- **Task**
Copy each line of the entries that contains the word "here".

====

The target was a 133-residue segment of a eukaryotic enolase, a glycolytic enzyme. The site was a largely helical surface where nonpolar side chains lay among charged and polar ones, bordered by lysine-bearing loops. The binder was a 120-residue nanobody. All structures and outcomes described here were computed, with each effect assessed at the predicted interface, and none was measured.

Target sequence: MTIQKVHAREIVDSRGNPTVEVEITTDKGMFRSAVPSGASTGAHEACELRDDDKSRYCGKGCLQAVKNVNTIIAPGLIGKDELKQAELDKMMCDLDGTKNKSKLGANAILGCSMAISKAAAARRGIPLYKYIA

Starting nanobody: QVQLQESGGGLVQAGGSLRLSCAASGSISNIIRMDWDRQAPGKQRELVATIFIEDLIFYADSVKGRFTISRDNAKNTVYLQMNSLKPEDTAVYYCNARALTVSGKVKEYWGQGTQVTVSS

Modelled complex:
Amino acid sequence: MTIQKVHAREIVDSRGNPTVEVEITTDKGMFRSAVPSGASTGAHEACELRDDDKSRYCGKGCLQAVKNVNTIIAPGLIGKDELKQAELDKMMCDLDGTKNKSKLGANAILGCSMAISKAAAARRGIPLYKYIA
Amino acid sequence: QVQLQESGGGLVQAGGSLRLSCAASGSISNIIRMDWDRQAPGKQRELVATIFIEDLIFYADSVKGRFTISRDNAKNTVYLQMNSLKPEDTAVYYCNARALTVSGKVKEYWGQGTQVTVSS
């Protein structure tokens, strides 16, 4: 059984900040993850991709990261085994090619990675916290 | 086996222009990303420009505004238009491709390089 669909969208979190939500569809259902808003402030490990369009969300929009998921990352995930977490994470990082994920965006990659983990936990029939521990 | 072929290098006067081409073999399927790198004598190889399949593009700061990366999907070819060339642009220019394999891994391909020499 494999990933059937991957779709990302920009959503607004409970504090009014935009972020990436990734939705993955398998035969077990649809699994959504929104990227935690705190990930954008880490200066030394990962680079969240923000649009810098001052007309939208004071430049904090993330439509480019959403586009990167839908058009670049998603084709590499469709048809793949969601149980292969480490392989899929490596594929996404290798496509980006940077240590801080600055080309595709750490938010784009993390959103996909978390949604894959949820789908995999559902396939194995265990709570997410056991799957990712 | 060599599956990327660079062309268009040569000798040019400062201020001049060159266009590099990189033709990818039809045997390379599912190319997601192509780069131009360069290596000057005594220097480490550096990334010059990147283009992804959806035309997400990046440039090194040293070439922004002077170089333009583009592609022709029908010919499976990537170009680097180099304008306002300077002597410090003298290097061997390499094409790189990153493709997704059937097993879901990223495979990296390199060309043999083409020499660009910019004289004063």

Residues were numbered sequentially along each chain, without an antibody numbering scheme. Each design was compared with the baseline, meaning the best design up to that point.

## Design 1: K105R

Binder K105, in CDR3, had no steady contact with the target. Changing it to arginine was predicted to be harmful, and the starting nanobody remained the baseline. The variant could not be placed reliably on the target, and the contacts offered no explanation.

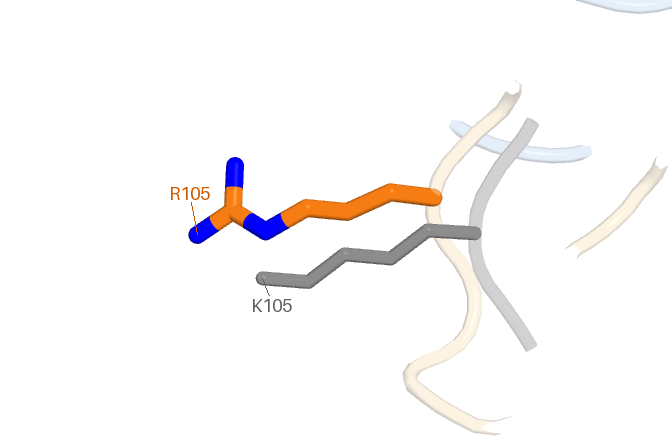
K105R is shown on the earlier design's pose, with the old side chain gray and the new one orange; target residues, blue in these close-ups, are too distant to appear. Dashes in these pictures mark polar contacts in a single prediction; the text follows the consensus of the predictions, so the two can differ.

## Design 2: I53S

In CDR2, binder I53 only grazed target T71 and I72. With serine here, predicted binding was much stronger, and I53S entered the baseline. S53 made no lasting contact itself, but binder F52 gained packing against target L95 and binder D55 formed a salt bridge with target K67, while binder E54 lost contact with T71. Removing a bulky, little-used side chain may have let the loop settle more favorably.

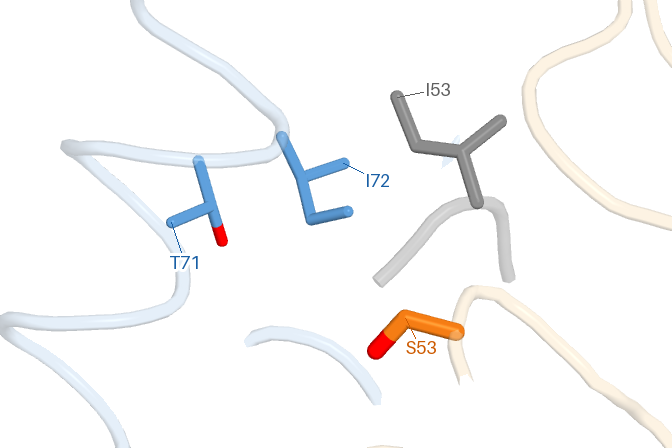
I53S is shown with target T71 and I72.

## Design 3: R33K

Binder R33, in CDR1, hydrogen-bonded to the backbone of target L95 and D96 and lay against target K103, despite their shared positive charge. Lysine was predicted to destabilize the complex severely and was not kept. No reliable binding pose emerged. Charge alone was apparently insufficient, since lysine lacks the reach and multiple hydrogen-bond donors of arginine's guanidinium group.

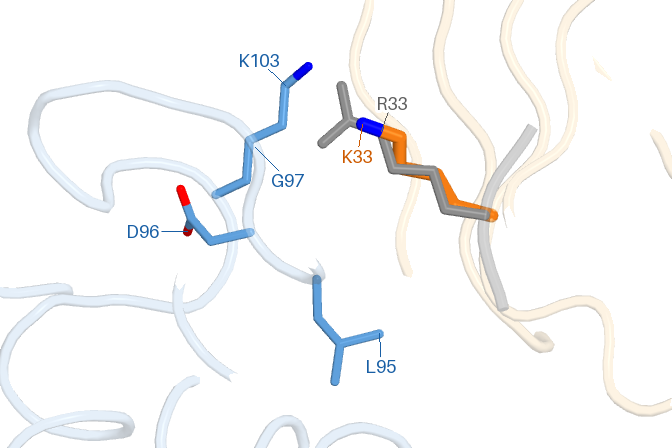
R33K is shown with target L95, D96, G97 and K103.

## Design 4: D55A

====

- **Written response**
The target was a 133-residue segment of a eukaryotic enolase, a glycolytic enzyme. The site was a largely helical surface where nonpolar side chains lay among charged and polar ones, bordered by lysine-bearing loops. The binder was a 120-residue nanobody. All structures and outcomes described here were computed, with each effect assessed at the predicted interface, and none was measured.
In CDR2, binder I53 only grazed target T71 and I72. With serine here, predicted binding was much stronger, and I53S entered the baseline. S53 made no lasting contact itself, but binder F52 gained packing against target L95 and binder D55 formed a salt bridge with target K67, while binder E54 lost contact with T71. Removing a bulky, little-used side chain may have let the loop settle more favorably.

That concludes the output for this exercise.